[RAW DATA — start]

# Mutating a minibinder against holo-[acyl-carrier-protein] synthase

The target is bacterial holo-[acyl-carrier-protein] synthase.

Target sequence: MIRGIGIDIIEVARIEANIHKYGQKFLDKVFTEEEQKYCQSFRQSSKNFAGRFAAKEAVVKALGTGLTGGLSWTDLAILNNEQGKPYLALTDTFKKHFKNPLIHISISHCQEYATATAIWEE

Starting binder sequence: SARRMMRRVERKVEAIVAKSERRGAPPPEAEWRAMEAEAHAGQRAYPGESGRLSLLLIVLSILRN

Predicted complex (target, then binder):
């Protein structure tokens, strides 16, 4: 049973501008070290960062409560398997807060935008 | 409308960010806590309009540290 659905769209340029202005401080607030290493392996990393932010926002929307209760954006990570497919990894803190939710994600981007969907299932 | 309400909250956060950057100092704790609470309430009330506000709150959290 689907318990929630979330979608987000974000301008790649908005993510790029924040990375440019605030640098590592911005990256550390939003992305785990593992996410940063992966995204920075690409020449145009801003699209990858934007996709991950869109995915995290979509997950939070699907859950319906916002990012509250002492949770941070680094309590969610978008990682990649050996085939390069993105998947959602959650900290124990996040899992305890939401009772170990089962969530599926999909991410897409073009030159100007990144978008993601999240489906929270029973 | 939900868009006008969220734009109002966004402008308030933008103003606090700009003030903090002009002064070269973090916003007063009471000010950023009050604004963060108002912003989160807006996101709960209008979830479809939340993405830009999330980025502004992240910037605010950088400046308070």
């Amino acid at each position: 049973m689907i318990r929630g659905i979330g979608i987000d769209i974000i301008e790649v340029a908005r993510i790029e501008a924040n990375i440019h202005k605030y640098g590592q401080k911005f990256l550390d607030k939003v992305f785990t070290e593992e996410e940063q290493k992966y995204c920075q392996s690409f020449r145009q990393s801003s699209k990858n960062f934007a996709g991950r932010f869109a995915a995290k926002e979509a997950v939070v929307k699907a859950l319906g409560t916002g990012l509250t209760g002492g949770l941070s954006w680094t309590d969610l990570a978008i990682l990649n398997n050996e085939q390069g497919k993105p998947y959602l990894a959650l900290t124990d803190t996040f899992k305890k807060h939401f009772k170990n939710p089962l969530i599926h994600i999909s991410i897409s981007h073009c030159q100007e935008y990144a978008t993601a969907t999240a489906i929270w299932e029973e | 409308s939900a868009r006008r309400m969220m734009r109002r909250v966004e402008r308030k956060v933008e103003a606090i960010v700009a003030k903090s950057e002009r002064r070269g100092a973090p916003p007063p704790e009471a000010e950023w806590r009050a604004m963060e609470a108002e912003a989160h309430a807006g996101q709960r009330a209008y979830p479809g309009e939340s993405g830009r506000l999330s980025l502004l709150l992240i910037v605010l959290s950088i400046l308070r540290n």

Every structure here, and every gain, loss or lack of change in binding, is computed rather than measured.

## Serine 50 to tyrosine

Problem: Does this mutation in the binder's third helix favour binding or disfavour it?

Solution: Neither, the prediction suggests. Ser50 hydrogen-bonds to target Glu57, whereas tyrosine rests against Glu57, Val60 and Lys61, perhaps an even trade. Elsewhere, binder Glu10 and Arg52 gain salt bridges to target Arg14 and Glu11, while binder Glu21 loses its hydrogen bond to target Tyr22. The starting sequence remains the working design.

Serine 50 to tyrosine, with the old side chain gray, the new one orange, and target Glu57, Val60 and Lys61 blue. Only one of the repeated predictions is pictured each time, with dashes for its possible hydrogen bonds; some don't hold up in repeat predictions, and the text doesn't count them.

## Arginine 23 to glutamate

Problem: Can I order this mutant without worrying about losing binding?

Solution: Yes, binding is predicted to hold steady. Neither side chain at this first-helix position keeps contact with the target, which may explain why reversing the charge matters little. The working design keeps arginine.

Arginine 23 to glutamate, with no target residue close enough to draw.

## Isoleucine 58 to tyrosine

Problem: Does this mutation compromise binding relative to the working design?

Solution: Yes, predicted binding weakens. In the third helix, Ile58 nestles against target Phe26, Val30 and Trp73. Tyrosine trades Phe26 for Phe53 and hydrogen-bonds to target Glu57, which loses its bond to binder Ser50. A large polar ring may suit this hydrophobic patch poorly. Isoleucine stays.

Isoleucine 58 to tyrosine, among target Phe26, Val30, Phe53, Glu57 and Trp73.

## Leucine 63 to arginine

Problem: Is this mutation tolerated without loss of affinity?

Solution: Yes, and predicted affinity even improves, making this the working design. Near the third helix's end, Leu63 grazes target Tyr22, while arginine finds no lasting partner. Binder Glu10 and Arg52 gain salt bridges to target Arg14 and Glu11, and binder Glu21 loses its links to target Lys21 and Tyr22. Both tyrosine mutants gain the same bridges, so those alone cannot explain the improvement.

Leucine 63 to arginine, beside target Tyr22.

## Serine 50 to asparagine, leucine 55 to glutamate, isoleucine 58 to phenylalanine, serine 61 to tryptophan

[RAW DATA — finish]

Filter the entries above and return only the lines holding "Problem".

Problem: Does this mutation in the binder's third helix favour binding or disfavour it?
Problem: Can I order this mutant without worrying about losing binding?
Problem: Does this mutation compromise binding relative to the working design?
Problem: Is this mutation tolerated without loss of affinity?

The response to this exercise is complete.